Extracted data:
•••

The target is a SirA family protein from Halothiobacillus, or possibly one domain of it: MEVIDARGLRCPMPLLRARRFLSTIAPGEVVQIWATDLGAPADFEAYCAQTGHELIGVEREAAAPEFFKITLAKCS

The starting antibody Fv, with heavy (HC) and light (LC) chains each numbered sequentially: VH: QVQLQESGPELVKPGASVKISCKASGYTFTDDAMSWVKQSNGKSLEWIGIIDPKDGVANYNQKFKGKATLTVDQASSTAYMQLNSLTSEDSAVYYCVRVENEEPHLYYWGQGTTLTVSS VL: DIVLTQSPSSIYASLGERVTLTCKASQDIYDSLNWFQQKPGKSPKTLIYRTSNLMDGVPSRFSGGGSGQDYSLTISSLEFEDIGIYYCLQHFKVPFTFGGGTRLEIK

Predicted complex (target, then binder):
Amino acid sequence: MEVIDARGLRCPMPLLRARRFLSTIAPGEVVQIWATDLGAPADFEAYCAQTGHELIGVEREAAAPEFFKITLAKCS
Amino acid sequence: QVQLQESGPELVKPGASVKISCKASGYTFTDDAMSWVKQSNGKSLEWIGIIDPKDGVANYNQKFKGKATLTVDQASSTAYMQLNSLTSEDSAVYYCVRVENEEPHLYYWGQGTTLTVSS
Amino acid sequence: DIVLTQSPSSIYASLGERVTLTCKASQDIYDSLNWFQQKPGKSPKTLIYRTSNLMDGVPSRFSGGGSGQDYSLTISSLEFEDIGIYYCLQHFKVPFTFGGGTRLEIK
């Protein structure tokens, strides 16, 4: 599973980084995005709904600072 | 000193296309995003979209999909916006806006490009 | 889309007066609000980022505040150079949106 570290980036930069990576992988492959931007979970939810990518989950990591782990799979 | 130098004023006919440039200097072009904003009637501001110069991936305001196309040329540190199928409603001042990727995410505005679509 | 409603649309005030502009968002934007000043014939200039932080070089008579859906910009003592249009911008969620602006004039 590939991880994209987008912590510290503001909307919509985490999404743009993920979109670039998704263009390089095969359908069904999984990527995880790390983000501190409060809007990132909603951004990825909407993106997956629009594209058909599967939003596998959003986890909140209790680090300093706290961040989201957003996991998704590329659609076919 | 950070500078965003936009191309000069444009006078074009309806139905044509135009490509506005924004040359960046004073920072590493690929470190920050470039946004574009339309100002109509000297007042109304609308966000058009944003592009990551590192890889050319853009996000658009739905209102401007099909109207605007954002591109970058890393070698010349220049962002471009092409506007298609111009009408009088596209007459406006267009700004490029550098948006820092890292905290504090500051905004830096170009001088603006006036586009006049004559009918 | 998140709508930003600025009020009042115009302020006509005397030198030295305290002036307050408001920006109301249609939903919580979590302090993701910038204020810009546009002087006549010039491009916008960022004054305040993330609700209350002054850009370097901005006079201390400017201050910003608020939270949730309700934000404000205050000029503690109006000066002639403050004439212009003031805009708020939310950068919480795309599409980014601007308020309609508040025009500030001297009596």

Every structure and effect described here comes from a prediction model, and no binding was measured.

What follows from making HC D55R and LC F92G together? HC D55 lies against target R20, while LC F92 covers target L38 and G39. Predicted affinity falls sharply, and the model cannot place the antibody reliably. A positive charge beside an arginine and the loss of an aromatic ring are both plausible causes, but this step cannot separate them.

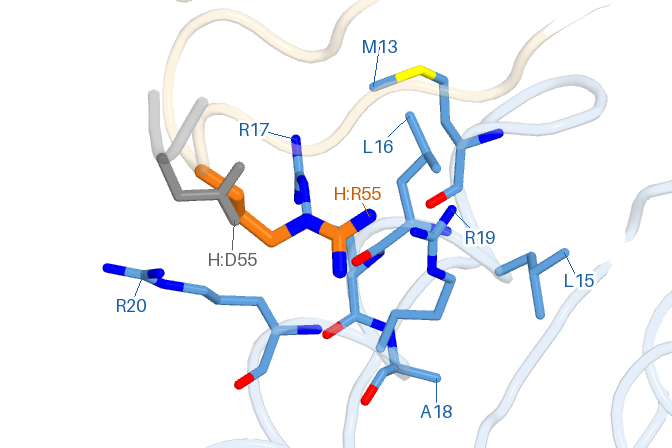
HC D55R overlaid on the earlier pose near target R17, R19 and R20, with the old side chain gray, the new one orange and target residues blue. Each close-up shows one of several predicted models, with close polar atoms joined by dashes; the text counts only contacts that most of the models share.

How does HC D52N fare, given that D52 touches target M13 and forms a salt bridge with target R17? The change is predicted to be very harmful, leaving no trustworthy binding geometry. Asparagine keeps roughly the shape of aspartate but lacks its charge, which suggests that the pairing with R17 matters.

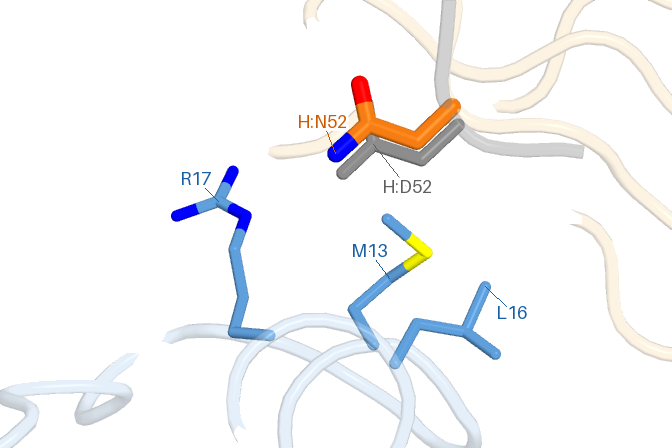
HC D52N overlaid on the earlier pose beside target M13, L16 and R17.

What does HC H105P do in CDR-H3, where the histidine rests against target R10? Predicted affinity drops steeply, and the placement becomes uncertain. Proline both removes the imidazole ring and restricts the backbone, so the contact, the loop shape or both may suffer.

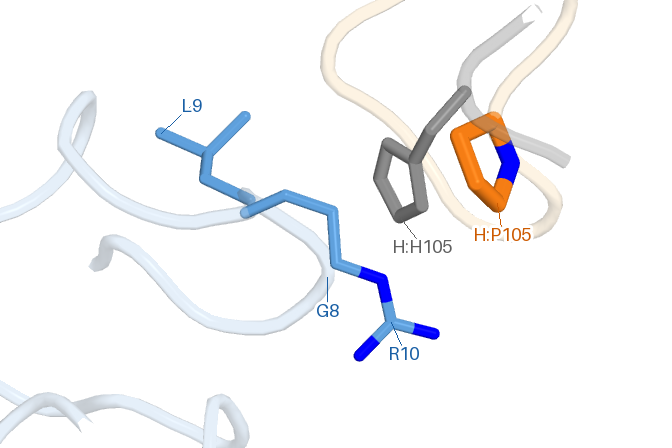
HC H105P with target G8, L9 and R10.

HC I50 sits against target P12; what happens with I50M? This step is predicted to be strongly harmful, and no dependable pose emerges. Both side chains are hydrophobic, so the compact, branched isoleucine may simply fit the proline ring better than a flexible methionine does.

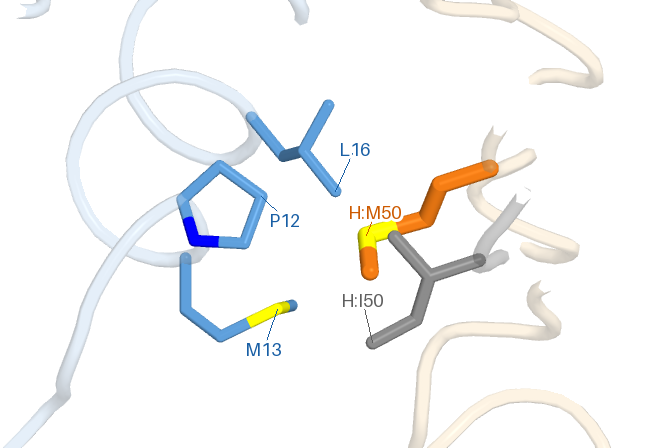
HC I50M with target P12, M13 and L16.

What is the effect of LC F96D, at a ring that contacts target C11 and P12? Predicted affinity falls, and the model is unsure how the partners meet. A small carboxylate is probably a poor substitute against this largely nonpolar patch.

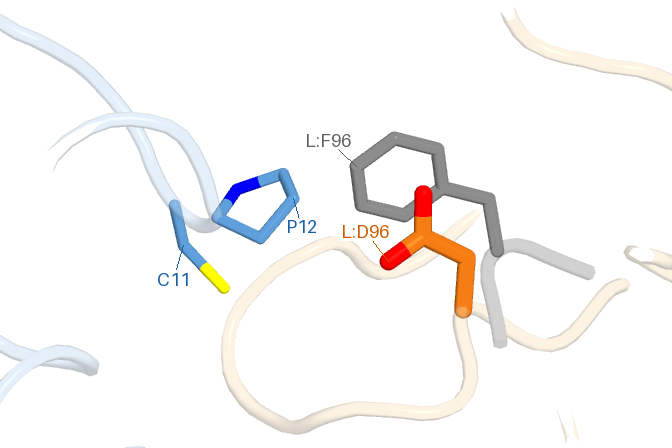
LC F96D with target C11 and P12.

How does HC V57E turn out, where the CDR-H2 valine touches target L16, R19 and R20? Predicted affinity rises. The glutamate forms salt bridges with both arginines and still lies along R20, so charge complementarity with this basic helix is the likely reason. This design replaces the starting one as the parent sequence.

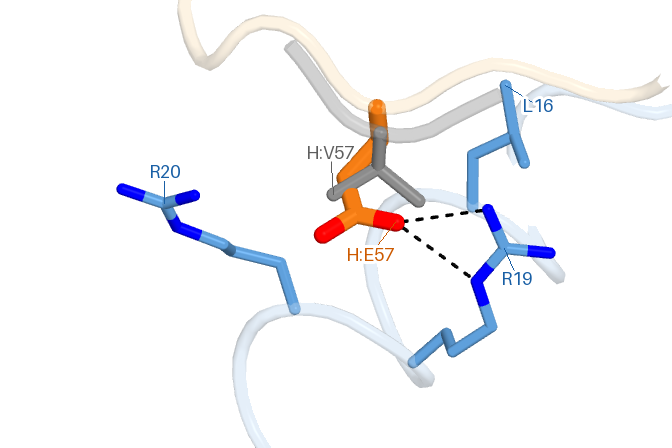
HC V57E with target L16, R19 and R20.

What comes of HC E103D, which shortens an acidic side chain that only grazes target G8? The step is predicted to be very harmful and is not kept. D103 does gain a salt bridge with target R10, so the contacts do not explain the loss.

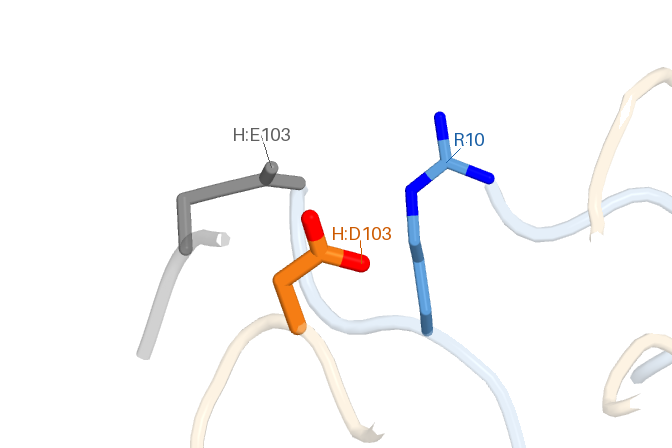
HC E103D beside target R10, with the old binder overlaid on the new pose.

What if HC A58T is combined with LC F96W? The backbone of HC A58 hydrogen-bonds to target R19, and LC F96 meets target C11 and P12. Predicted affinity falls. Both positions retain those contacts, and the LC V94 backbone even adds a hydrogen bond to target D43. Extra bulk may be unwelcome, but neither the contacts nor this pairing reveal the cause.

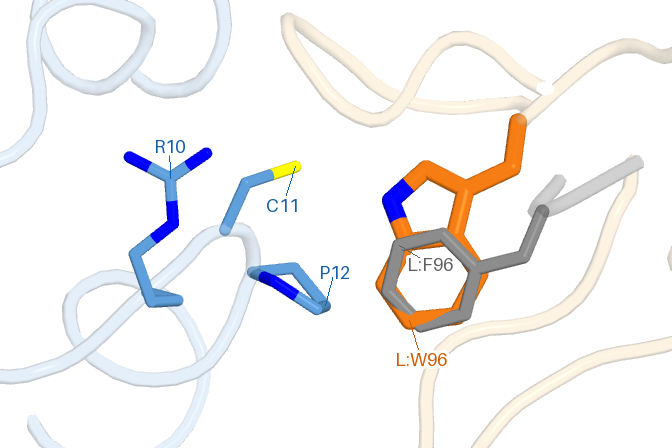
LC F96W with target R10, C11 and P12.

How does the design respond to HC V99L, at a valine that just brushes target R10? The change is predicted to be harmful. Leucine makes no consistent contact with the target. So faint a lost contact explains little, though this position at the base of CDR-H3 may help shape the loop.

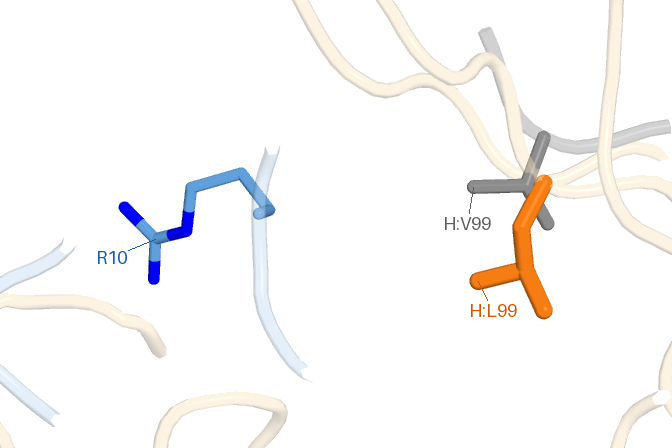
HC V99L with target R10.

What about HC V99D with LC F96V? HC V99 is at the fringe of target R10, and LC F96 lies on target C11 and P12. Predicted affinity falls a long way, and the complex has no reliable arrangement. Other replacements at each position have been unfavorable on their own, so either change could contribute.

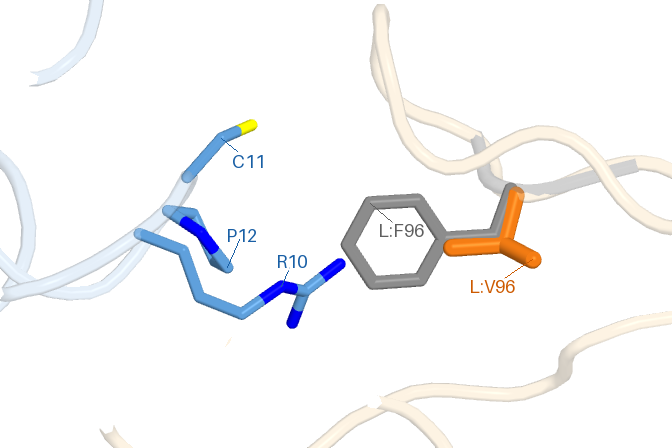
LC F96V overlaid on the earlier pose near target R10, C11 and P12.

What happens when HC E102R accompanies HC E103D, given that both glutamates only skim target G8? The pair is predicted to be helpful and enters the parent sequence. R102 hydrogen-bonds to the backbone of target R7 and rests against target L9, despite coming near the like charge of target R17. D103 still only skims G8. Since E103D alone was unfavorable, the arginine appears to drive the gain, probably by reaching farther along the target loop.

•••

Exercise brief:
In the listing above, find the line containing "What follows from" and the line containing "HC D55R overlaid"; print those lines and every line between them exactly, leaving out pictures.

Result:
What follows from making HC D55R and LC F92G together? HC D55 lies against target R20, while LC F92 covers target L38 and G39. Predicted affinity falls sharply, and the model cannot place the antibody reliably. A positive charge beside an arginine and the loss of an aromatic ring are both plausible causes, but this step cannot separate them.

HC D55R overlaid on the earlier pose near target R17, R19 and R20, with the old side chain gray, the new one orange and target residues blue. Each close-up shows one of several predicted models, with close polar atoms joined by dashes; the text counts only contacts that most of the models share.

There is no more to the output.